DIRECTIONS FOR THIS TASK. Filter these entries down to lines holding "alongside".

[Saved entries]

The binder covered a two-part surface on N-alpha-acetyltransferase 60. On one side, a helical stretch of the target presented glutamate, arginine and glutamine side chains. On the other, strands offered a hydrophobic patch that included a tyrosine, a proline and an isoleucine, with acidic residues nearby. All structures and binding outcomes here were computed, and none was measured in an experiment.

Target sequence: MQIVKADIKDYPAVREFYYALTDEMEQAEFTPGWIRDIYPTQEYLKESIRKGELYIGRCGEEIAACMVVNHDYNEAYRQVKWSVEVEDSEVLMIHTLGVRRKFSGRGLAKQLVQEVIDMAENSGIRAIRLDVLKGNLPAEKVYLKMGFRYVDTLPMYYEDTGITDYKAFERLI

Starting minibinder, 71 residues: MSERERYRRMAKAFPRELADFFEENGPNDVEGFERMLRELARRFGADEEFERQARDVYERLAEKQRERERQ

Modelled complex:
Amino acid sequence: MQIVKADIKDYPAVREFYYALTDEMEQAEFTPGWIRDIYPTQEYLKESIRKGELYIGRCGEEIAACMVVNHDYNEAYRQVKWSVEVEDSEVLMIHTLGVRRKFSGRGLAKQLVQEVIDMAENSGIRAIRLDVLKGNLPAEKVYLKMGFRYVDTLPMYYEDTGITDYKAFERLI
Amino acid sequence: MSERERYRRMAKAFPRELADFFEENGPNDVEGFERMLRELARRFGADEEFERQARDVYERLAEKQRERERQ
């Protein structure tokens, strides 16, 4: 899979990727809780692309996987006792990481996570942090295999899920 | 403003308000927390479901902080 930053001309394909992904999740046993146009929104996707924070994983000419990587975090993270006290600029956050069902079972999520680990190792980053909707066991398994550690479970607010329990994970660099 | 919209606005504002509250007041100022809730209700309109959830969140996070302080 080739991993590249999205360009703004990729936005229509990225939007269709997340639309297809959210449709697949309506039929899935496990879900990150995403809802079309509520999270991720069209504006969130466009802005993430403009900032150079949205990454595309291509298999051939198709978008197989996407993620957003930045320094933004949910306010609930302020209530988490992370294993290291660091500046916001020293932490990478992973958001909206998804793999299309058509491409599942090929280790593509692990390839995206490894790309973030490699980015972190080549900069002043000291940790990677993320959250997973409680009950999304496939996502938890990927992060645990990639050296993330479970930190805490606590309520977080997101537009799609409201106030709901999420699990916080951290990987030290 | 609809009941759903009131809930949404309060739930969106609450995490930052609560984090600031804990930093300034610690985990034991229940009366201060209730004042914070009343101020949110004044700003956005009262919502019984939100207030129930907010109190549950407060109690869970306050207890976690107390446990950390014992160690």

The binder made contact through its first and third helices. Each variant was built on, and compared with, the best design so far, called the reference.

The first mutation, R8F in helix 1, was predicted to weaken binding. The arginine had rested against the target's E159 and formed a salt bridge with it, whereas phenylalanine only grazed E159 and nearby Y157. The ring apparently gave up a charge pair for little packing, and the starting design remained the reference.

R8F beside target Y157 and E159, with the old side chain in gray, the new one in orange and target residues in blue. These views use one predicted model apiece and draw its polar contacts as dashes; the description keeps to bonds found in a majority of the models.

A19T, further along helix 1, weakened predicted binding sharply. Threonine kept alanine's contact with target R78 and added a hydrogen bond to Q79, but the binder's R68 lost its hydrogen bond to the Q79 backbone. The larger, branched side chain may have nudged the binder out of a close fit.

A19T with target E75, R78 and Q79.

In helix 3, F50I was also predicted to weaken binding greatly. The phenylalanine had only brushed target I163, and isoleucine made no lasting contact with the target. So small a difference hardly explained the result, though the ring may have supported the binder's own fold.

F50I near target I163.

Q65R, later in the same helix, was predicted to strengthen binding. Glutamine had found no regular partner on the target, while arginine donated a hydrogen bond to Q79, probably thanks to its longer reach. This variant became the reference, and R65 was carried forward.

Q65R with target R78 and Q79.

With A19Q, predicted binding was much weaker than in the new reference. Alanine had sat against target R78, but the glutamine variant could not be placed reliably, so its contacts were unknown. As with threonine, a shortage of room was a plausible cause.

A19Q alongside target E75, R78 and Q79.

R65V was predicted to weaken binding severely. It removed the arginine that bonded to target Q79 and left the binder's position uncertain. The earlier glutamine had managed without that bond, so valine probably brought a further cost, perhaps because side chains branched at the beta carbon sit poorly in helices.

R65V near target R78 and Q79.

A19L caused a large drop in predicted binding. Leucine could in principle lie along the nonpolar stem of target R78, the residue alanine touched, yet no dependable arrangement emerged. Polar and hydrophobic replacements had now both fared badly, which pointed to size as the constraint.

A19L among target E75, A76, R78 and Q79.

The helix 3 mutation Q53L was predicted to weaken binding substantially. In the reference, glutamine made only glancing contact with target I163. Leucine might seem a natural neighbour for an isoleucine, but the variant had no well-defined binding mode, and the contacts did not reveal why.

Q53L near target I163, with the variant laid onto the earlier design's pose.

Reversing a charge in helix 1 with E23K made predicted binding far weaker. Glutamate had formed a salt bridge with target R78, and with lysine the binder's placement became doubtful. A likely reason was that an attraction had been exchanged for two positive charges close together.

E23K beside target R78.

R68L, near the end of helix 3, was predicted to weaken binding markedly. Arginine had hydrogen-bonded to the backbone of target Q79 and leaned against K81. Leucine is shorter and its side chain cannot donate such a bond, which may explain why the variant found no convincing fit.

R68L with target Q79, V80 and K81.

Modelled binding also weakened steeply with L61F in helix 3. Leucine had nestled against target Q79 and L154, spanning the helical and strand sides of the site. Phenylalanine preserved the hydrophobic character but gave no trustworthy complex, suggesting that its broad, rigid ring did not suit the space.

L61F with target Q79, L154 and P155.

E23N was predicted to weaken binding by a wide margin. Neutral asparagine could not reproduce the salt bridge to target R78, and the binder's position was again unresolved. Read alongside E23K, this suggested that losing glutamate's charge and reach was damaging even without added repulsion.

SOLUTION BELOW.
A19Q alongside target E75, R78 and Q79.
E23N was predicted to weaken binding by a wide margin. Neutral asparagine could not reproduce the salt bridge to target R78, and the binder's position was again unresolved. Read alongside E23K, this suggested that losing glutamate's charge and reach was damaging even without added repulsion.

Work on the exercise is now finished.